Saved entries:
——————————

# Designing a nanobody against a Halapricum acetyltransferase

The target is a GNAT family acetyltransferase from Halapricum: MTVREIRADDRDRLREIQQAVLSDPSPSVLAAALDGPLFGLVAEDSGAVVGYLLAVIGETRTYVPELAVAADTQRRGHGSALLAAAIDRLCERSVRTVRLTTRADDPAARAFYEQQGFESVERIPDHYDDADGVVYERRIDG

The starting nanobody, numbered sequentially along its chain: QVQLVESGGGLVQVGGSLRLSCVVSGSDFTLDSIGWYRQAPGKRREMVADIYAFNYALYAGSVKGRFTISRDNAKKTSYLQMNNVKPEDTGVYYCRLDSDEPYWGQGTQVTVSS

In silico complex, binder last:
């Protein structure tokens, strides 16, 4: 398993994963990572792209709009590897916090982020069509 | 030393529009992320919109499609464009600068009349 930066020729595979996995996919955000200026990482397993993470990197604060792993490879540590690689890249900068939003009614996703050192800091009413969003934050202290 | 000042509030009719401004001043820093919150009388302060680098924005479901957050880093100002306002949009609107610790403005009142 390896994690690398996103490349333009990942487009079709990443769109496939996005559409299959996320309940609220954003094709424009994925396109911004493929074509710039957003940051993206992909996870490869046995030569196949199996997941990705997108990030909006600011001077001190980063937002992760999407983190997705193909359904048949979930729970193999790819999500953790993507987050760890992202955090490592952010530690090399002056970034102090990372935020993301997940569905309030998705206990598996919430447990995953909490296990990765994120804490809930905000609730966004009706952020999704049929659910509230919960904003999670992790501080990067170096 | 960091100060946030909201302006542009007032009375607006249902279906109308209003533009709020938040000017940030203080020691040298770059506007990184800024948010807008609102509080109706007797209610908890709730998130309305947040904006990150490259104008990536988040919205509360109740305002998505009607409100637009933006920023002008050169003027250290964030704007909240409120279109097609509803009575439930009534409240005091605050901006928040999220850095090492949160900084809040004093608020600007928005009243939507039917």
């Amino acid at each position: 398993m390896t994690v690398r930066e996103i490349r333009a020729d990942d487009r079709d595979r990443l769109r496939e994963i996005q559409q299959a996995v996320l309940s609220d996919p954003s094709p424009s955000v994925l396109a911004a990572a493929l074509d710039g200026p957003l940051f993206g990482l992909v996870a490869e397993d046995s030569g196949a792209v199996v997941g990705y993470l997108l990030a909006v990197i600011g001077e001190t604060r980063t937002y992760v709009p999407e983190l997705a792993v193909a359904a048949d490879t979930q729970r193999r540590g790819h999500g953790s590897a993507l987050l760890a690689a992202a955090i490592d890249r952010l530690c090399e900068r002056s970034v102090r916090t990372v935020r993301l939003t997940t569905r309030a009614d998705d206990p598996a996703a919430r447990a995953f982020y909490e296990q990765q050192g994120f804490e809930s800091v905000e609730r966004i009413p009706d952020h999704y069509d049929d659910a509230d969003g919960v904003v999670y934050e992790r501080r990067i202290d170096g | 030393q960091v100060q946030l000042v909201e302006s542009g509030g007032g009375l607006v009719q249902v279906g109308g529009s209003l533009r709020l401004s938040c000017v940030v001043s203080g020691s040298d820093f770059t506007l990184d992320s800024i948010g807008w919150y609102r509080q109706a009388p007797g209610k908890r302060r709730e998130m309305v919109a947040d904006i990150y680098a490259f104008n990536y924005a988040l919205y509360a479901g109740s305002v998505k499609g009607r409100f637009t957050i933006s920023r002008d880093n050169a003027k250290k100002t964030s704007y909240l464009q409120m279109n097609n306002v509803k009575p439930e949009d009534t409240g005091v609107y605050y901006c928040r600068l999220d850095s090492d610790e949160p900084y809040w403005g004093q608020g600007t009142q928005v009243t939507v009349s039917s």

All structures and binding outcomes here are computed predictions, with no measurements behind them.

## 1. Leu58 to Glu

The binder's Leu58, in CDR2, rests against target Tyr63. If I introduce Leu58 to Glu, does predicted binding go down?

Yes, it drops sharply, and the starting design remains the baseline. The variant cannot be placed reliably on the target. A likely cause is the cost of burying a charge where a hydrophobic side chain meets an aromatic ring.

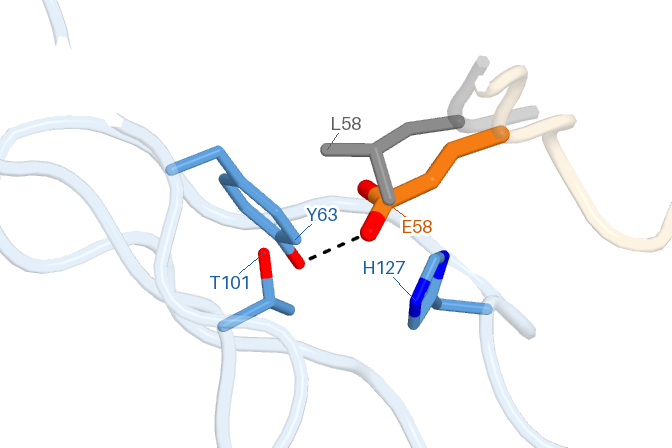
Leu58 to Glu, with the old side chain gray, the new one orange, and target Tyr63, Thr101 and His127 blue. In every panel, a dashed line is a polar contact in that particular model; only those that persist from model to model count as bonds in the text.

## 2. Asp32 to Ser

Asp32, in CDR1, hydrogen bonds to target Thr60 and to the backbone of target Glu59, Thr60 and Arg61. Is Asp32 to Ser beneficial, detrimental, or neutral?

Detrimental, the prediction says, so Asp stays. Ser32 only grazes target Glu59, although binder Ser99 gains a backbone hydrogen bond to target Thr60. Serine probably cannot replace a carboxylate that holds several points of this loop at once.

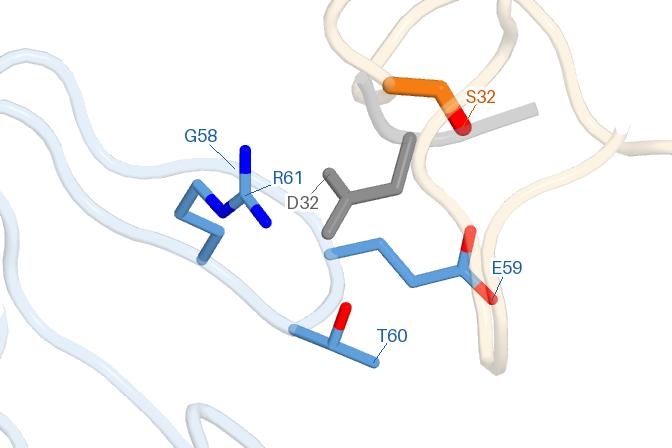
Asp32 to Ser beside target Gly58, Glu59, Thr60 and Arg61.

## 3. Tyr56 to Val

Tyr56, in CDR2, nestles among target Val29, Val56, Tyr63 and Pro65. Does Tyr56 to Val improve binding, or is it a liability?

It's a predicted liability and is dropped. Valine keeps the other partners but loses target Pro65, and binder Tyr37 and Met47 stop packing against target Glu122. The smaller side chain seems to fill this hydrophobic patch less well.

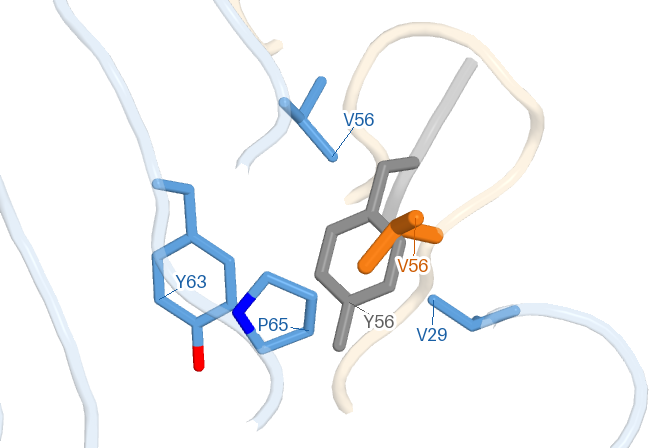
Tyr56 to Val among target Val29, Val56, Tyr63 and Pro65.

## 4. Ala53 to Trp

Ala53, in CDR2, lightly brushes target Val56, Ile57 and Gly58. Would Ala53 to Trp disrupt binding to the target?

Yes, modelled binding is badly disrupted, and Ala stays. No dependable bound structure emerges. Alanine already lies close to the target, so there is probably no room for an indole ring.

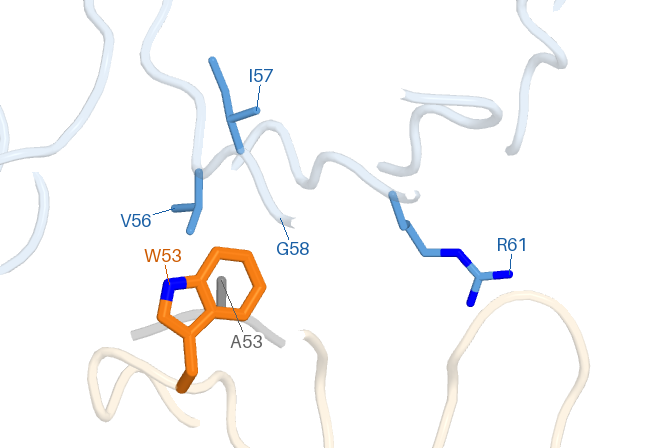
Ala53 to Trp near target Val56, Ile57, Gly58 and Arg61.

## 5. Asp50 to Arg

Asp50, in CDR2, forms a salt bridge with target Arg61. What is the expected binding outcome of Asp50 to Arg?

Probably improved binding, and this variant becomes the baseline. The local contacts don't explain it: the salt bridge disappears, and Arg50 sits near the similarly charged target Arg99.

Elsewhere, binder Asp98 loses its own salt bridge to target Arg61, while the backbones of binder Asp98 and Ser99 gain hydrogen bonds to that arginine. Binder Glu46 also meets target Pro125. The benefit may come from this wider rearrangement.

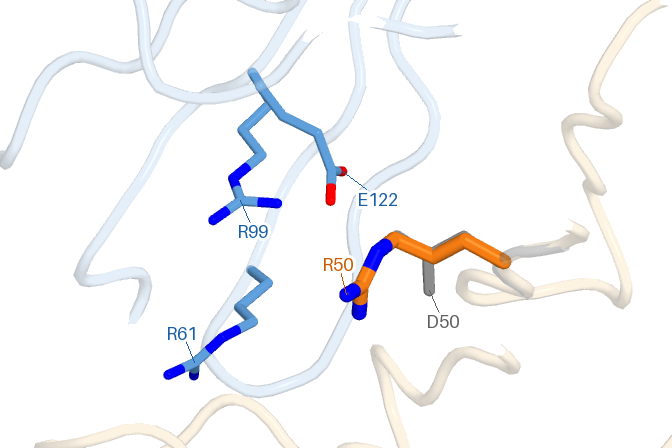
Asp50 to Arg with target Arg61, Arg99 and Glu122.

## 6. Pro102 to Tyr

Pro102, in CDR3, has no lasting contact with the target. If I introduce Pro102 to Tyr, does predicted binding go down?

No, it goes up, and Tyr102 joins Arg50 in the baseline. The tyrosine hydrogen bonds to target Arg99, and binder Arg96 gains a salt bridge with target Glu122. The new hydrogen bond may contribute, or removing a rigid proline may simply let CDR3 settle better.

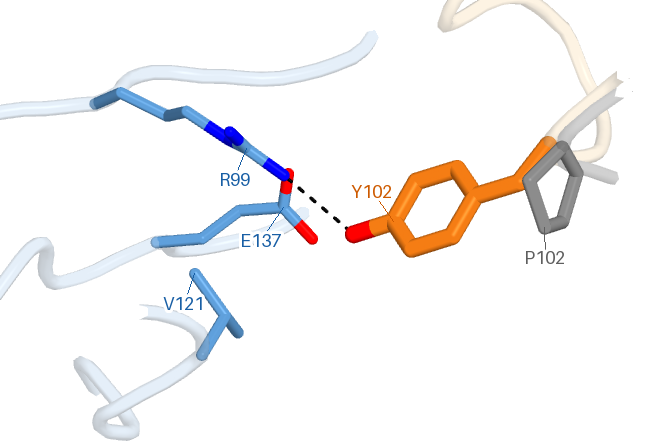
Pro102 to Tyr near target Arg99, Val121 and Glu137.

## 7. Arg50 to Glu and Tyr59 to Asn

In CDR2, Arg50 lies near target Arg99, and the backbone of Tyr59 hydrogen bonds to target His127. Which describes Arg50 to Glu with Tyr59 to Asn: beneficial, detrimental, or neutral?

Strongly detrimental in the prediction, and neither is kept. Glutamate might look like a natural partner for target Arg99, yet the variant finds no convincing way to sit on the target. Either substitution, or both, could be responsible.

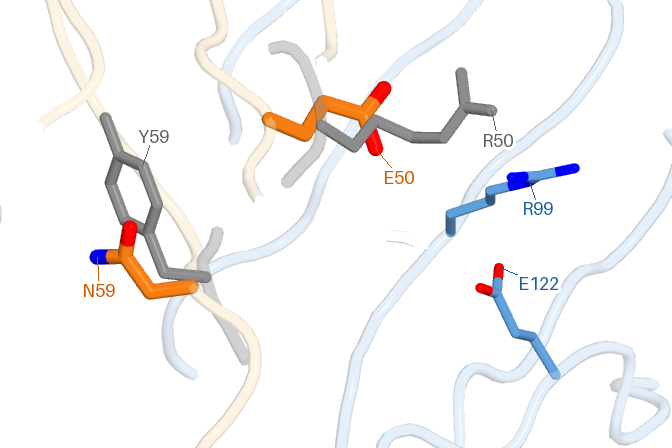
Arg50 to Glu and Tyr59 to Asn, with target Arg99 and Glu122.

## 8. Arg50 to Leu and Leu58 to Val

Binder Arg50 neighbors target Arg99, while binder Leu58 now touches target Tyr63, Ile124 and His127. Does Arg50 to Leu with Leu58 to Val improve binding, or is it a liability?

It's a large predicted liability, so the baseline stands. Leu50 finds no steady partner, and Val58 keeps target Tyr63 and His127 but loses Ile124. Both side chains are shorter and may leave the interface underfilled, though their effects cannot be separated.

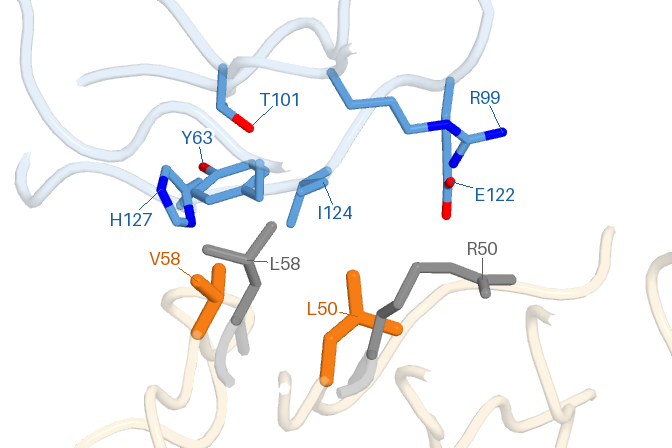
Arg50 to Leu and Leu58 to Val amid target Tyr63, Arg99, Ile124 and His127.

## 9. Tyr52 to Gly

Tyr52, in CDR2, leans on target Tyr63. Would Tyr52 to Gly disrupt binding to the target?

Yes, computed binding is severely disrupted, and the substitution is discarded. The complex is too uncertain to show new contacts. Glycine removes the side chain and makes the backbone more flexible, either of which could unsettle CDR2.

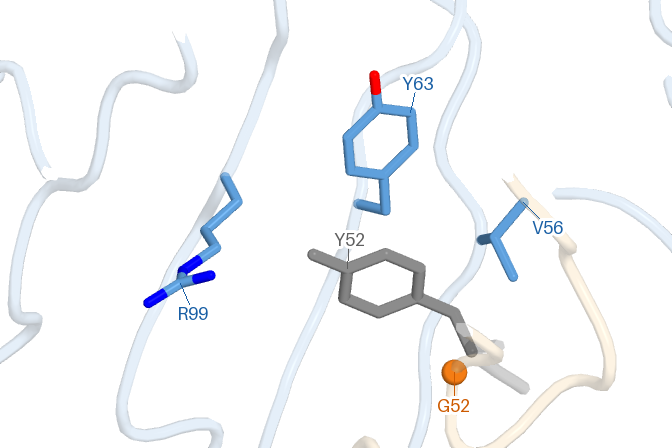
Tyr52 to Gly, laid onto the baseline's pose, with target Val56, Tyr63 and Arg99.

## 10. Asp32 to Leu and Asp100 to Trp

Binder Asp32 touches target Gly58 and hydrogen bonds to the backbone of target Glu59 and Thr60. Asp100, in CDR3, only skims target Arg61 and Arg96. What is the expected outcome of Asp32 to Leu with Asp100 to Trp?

——————————

Exercise instructions:
Extract each line from the entries above that contains the string "down".

Response:
The binder's Leu58, in CDR2, rests against target Tyr63. If I introduce Leu58 to Glu, does predicted binding go down?
Pro102, in CDR3, has no lasting contact with the target. If I introduce Pro102 to Tyr, does predicted binding go down?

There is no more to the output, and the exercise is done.